Per questo, la nostra ricerca e la nostra abilità nell’insegnare si risolve sempre scoprendo “noi stessi”.
Un ottimo libro o un corso di formazione restano concetti astratti se prima non sono stati d’aiuto agli stessi formatori e se non hanno contribuito a plasmare la loro (la nostra!) profonda autenticità.
L’importanza delle radici
Allora ci è chiaro perché Po resta così interdetto: perché, in realtà, egli non sa “quello che è”, non conosce la sua storia. E questo lo rende disarmonico, debole e vulnerabile. Come può, dunque, un condottiero del genere guidare gli altri per rafforzare se stessi?
Po, infatti, è un panda ma viene allevato e cresciuto da un’oca che chiama papà, perché da piccolo viene abbandonato dai suoi genitori. È nel corso della storia narrata nei diversi episodi che egli, che non ha mai conosciuto la sua provenienza, finalmente riscopre le sue origini. Solo così, tornando nel villaggio dei panda, Po si riappropria delle sue radici, ritrova la sua identità e, in definitiva, il suo centro. E comprende chi è veramente.

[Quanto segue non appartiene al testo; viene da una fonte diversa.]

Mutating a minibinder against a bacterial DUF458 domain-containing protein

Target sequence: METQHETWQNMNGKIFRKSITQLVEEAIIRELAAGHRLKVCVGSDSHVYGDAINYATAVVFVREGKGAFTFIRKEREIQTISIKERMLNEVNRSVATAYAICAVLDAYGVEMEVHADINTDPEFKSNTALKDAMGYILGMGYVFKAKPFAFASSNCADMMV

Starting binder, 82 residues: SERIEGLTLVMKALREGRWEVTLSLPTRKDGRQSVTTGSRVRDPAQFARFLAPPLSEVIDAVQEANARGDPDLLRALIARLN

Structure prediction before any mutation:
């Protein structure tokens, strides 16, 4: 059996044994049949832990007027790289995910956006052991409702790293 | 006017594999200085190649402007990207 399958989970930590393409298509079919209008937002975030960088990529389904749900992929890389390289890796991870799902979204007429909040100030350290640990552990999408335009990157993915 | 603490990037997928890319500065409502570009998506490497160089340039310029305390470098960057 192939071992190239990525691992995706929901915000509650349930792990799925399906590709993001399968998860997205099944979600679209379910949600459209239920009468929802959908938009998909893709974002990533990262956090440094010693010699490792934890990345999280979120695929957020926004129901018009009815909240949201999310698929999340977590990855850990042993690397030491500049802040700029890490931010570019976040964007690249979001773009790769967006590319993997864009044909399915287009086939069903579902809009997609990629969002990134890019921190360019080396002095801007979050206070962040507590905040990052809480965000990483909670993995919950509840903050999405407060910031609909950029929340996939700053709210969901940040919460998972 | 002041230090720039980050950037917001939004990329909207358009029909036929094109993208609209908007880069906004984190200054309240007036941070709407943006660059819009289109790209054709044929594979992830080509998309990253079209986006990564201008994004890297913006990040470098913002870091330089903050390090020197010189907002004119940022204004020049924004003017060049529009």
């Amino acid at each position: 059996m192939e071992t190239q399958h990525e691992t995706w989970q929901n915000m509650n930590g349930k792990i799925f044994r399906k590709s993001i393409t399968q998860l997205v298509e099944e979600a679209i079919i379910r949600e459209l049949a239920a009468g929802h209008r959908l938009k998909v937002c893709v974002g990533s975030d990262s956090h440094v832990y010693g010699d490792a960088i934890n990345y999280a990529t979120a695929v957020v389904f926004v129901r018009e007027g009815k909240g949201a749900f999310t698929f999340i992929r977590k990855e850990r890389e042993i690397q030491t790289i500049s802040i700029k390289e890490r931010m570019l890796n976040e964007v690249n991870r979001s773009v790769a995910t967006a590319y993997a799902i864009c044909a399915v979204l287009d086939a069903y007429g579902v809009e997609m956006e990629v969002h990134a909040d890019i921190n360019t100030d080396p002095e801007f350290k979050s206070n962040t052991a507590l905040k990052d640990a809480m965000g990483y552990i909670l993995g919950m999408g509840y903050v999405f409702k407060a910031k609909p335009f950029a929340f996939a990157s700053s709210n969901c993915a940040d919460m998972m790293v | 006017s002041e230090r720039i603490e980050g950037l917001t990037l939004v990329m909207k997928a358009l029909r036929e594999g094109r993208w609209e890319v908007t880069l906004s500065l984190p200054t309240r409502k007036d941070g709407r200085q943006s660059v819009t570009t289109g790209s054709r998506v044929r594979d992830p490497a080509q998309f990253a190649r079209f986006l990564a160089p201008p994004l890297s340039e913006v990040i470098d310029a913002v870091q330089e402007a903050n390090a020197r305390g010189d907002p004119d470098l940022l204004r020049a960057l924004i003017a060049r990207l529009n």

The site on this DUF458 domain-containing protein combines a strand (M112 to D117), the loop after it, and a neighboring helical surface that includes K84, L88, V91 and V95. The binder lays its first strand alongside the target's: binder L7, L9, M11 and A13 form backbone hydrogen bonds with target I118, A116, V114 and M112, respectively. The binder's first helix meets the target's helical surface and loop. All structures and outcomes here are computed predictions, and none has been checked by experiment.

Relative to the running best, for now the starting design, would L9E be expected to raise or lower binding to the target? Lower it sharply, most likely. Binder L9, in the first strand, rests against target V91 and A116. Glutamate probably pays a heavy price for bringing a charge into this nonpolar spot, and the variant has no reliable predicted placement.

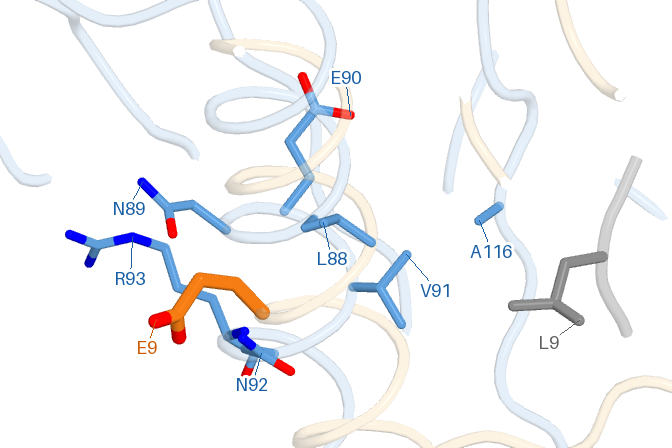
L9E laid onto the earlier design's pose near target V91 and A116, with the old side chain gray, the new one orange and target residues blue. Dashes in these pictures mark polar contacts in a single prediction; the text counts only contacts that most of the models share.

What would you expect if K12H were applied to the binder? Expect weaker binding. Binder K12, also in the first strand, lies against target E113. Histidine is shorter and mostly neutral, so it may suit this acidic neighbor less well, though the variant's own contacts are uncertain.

Quando Po è sull’orlo del baratro, prima della grande sfida, ritrova l’aiuto di entrambi i “genitori” e questo gli consente di “integrare” simbolicamente entrambe le esperienze. Come d’incanto, l’identità personale si ricompatta nella presa di consapevolezza di sé e nella tardiva comprensione delle parole del vecchio maestro.

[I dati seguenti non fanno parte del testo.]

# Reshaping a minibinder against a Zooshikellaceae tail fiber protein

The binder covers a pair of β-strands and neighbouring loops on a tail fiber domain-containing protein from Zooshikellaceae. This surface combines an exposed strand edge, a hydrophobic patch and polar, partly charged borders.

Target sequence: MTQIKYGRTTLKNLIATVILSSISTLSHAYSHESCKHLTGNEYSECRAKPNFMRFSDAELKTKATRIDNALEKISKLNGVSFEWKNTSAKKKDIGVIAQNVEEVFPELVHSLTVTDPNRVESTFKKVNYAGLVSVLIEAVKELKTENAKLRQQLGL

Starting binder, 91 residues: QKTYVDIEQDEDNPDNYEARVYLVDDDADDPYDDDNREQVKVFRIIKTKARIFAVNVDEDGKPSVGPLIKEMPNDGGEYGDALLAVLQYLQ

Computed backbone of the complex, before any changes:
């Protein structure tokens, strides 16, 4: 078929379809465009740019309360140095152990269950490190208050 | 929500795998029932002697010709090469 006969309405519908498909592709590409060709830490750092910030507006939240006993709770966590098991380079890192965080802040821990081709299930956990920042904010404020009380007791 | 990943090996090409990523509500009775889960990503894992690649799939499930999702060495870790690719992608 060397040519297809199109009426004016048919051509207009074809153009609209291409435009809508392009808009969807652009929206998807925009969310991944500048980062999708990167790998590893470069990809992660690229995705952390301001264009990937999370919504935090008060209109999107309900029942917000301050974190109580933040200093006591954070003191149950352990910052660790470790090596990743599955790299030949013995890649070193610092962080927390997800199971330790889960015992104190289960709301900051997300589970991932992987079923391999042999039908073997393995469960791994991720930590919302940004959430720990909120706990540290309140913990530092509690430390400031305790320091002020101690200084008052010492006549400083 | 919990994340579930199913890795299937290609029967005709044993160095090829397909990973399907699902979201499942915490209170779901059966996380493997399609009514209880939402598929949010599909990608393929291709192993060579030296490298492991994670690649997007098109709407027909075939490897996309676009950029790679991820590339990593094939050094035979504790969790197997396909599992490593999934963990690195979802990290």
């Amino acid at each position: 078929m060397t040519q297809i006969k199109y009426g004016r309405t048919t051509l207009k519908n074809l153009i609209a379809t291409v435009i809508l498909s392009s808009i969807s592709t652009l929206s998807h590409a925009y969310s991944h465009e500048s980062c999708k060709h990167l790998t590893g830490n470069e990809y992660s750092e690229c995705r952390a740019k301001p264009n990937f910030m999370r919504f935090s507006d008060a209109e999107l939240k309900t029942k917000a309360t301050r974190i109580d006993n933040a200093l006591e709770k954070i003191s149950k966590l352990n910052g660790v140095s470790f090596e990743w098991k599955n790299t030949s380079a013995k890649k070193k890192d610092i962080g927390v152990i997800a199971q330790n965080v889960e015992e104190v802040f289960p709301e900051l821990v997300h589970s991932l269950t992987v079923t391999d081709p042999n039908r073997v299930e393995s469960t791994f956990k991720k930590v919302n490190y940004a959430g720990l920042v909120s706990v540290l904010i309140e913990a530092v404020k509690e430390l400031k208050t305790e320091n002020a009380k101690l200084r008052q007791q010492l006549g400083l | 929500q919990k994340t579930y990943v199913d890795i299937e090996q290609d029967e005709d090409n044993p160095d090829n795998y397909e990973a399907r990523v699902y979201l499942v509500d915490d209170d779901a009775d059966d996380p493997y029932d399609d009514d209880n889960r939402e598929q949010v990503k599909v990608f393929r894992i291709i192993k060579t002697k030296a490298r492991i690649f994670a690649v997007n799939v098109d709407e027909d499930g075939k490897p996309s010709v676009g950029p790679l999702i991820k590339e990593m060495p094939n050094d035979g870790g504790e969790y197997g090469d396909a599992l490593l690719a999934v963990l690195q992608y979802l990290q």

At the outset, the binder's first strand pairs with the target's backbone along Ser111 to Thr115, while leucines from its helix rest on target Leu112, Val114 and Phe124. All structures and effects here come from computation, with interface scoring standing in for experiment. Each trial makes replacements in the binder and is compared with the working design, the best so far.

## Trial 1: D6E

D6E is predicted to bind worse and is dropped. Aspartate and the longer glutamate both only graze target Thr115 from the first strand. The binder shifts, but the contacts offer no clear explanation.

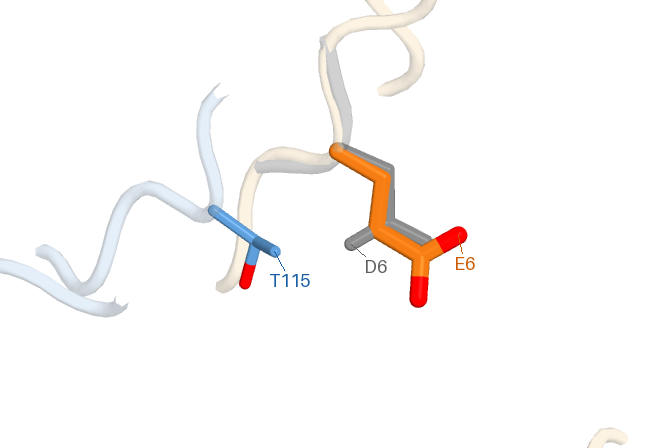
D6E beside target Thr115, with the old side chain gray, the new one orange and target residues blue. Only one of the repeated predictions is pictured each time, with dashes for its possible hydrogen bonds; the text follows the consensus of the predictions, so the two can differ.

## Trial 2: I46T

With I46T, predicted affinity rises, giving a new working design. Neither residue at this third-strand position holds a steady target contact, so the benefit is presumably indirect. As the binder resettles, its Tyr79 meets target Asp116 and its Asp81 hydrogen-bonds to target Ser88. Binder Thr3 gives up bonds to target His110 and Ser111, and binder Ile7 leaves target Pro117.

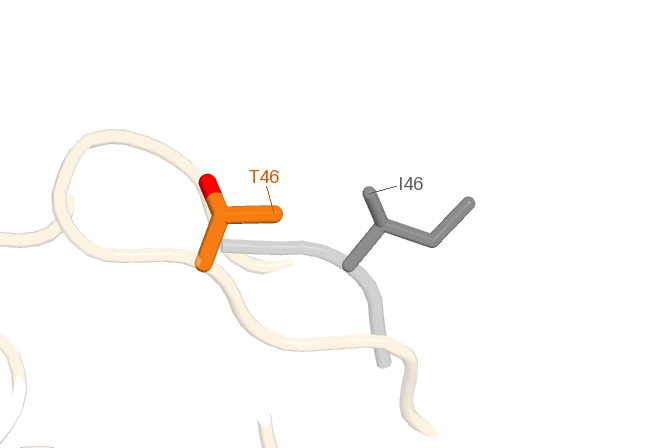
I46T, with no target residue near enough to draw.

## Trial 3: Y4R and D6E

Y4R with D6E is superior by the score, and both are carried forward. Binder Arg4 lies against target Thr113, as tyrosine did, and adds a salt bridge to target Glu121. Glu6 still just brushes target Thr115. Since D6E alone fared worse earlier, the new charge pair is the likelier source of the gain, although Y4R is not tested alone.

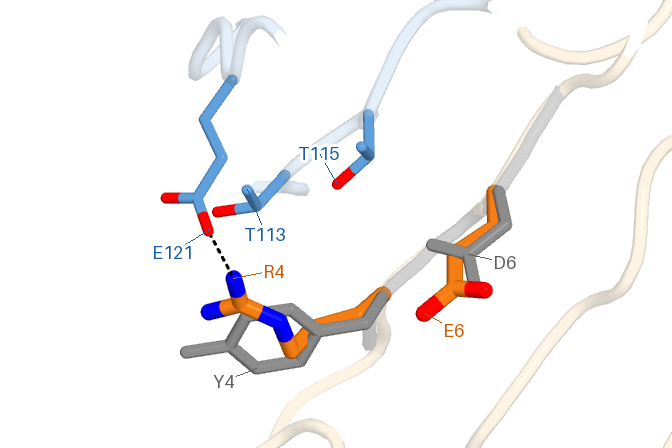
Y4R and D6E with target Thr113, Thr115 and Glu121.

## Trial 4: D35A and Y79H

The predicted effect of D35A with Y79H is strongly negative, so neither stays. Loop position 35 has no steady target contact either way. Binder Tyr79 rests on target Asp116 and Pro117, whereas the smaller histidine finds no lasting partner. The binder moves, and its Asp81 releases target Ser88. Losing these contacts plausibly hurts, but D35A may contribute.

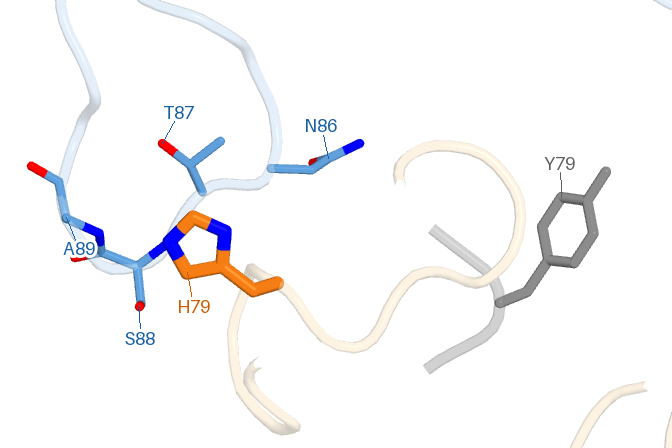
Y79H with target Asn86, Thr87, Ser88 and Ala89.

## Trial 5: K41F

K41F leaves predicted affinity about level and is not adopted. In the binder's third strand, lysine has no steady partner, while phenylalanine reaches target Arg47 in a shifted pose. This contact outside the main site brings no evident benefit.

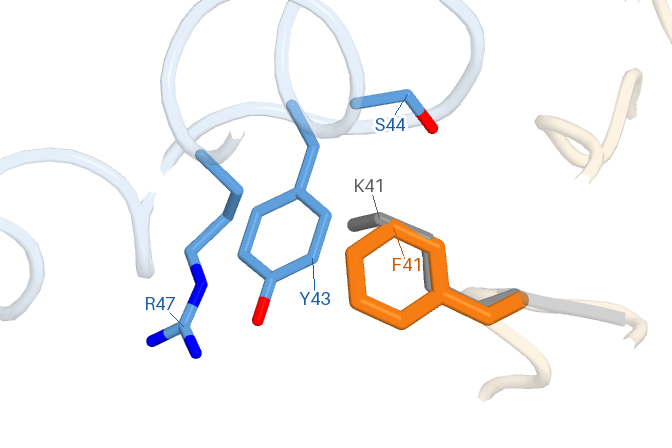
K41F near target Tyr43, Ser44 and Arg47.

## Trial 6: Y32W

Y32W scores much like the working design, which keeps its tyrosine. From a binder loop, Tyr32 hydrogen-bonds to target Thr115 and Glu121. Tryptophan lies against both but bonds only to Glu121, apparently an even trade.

Arriva l’illuminazione e, con essa, la fiducia. Adesso Po può finalmente rompere gli indugi e prendersi il suo ruolo di maestro designato. In che modo? Aiutando gli altri a potenziare quello che già sono, quello che in realtà sanno già fare e, soprattutto, che amano fare.
L’arte di insegnare
In quanto educatori, insegnanti, formatori e maestri, solo ciò che autenticamente e profondamente siamo può essere utile alle persone che incontriamo sul nostro percorso. Vale tanto che accada tra i banchi di scuola come in una corsia d’ospedale o nelle luminose sale riunioni delle multinazionali: apprendere non varia con il contesto ma solo in forza di chi eroga l’insegnamento.
Tutto ciò che è rigidamente tecnico appare inautentico e artificioso, memorizzato ma non appreso, destinato a non attecchire. Per contro, solo ciò che tocca la pancia e il cuore delle persone viene ricordato per sempre e diventa parte integrante della loro vita. Perché le persone cambiano quando incontrano un sapere carico di passione, autenticità e di emozioni che volentieri vorranno richiamare al cuore (dal latino, ricordare significa proprio questo, per contrapposizione a rammentare che è “richiamare alla mente”).
Bene: in quel flusso di informazioni che vanno e che vengono tra chi dà e chi riceve c’è la condivisione di se stessi e dei vissuti individuali. Per questo, specie a chi insegna, è richiesta la consapevolezza della storia personale. Compito a cui assolvono brillantemtente le storie autobiografiche per la crescita personale.
Se lo ha imparato Po, possiamo impararlo anche noi.